• SUPPLIED INFORMATION:
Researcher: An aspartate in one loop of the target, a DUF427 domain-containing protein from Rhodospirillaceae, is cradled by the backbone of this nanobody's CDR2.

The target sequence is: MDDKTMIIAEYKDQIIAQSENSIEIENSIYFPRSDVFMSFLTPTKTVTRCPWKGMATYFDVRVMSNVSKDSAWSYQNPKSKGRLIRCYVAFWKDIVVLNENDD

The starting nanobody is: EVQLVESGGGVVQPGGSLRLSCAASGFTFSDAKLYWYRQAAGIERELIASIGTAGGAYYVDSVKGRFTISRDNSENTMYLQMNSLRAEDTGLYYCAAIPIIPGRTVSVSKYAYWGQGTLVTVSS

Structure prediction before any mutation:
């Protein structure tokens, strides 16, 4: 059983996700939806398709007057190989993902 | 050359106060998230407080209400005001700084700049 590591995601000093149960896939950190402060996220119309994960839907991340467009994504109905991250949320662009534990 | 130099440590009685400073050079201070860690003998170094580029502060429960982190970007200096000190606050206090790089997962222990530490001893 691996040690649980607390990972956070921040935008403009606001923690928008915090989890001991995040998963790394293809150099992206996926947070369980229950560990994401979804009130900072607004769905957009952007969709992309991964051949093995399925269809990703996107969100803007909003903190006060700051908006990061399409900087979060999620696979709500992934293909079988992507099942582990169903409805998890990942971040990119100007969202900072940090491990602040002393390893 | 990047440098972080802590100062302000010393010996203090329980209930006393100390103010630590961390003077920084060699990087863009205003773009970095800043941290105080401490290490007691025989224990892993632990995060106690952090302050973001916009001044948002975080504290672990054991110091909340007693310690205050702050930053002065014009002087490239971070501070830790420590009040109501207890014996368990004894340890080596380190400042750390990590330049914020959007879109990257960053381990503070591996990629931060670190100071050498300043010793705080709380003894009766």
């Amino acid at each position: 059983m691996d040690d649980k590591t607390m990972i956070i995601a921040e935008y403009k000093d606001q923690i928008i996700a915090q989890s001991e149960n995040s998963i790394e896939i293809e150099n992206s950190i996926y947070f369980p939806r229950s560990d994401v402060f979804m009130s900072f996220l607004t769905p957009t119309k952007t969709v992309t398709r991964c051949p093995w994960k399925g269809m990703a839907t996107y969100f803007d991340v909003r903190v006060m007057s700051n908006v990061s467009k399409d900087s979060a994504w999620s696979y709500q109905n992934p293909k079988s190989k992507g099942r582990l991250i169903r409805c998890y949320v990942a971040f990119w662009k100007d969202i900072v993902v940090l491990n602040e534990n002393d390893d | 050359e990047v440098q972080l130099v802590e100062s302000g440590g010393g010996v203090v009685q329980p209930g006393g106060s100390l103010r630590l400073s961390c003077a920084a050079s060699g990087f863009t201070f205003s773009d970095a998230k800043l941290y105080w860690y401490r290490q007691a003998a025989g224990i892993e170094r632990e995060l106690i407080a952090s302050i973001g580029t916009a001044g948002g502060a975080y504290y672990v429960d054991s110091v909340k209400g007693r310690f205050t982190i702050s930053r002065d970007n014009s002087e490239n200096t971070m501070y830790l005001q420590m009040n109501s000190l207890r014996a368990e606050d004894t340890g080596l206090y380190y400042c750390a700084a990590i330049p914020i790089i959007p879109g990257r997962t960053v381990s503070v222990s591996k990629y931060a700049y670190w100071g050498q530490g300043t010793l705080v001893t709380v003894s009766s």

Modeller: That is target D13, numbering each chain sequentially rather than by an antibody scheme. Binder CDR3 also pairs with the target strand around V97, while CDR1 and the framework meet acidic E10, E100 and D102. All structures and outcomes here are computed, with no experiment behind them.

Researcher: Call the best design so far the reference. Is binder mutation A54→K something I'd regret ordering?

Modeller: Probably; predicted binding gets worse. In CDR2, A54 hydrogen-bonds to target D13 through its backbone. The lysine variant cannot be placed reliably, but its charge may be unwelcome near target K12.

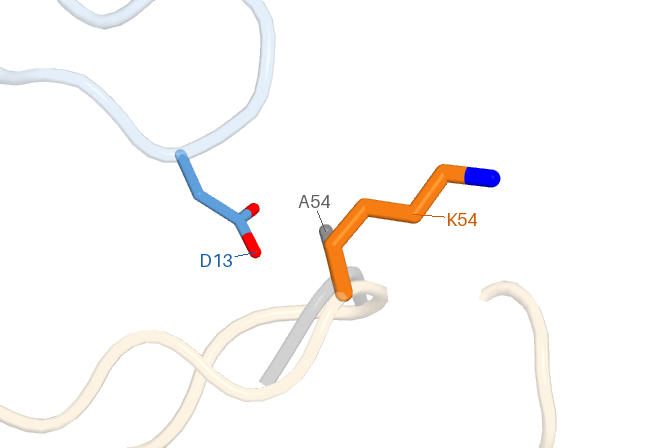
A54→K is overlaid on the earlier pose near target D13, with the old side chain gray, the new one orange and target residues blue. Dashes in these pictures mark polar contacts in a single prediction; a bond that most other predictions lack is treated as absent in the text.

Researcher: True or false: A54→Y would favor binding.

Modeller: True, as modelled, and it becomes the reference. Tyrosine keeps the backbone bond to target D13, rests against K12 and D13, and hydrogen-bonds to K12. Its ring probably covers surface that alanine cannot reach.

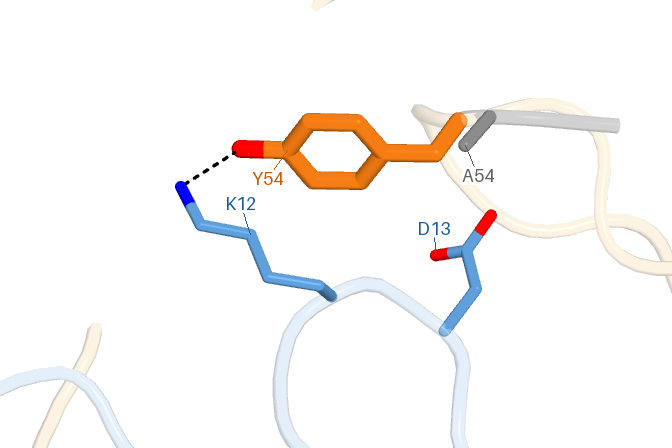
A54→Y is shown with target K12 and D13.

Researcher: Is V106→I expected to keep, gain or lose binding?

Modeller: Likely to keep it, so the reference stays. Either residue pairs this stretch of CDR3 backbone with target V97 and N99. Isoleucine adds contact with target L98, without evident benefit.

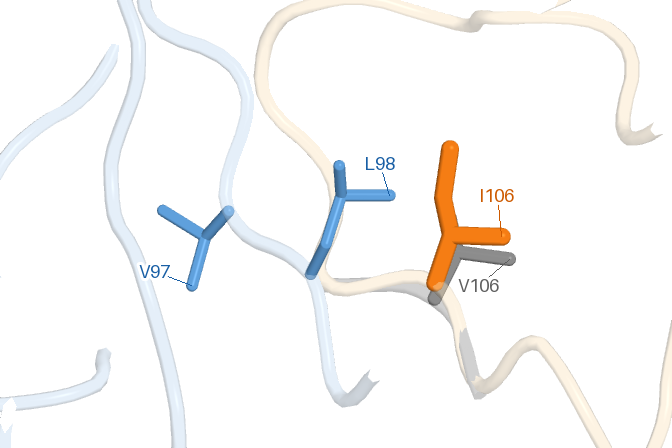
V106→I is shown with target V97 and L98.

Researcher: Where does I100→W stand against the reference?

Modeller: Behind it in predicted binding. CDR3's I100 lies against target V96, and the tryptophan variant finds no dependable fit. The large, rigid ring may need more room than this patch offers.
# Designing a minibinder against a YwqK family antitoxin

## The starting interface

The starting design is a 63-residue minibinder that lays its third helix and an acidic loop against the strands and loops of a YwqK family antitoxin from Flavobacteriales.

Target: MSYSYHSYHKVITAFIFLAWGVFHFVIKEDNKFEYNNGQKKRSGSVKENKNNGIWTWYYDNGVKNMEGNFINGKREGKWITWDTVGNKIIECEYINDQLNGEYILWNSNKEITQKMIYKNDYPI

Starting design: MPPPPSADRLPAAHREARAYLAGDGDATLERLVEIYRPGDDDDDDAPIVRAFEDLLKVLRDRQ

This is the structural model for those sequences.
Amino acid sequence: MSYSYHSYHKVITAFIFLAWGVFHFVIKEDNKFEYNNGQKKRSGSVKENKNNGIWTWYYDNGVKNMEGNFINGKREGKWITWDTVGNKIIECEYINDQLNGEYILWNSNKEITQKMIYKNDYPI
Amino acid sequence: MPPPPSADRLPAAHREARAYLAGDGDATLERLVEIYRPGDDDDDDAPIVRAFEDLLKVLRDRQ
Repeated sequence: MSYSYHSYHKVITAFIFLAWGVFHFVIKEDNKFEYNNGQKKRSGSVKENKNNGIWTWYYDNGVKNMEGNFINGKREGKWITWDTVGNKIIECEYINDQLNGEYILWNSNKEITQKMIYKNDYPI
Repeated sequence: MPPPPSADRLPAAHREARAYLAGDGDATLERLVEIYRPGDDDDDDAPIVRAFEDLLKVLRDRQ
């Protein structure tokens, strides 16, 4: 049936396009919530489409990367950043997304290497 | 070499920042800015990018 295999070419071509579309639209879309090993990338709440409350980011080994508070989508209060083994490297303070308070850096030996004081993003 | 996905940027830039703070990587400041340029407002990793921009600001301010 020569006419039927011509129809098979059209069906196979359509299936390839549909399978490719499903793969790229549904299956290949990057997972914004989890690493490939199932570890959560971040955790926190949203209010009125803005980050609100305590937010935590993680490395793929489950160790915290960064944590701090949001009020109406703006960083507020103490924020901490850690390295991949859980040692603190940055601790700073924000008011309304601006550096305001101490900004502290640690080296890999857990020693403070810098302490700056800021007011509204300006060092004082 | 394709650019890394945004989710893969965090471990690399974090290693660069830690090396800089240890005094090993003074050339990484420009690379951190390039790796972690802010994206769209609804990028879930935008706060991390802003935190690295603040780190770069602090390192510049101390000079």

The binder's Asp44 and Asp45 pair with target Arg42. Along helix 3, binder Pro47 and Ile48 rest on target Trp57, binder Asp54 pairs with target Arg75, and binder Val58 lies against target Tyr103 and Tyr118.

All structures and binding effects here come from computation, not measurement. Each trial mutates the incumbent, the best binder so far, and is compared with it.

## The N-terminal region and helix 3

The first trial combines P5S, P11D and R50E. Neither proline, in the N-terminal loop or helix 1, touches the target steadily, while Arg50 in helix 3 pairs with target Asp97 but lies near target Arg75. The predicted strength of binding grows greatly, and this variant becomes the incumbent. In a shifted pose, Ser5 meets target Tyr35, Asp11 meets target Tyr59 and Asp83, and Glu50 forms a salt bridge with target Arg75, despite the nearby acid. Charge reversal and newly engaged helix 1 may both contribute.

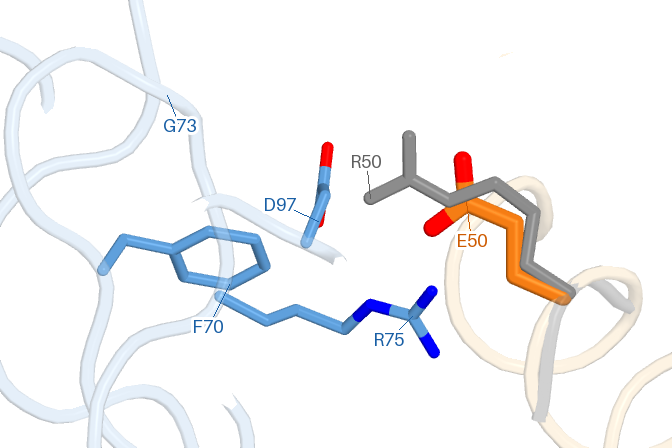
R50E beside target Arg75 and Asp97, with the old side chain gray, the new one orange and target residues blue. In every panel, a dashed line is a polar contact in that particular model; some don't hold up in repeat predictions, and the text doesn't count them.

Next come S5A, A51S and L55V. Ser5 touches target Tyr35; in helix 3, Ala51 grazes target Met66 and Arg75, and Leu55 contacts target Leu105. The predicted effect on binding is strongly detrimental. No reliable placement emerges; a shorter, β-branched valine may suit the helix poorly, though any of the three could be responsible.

• TASK OBJECTIVE:
Could you retype exactly the lines from the first one of the records through the line containing "Structure prediction before", both included, and nothing more?

• EXERCISE RESPONSE:
Researcher: An aspartate in one loop of the target, a DUF427 domain-containing protein from Rhodospirillaceae, is cradled by the backbone of this nanobody's CDR2.

The target sequence is: MDDKTMIIAEYKDQIIAQSENSIEIENSIYFPRSDVFMSFLTPTKTVTRCPWKGMATYFDVRVMSNVSKDSAWSYQNPKSKGRLIRCYVAFWKDIVVLNENDD

The starting nanobody is: EVQLVESGGGVVQPGGSLRLSCAASGFTFSDAKLYWYRQAAGIERELIASIGTAGGAYYVDSVKGRFTISRDNSENTMYLQMNSLRAEDTGLYYCAAIPIIPGRTVSVSKYAYWGQGTLVTVSS

Structure prediction before any mutation:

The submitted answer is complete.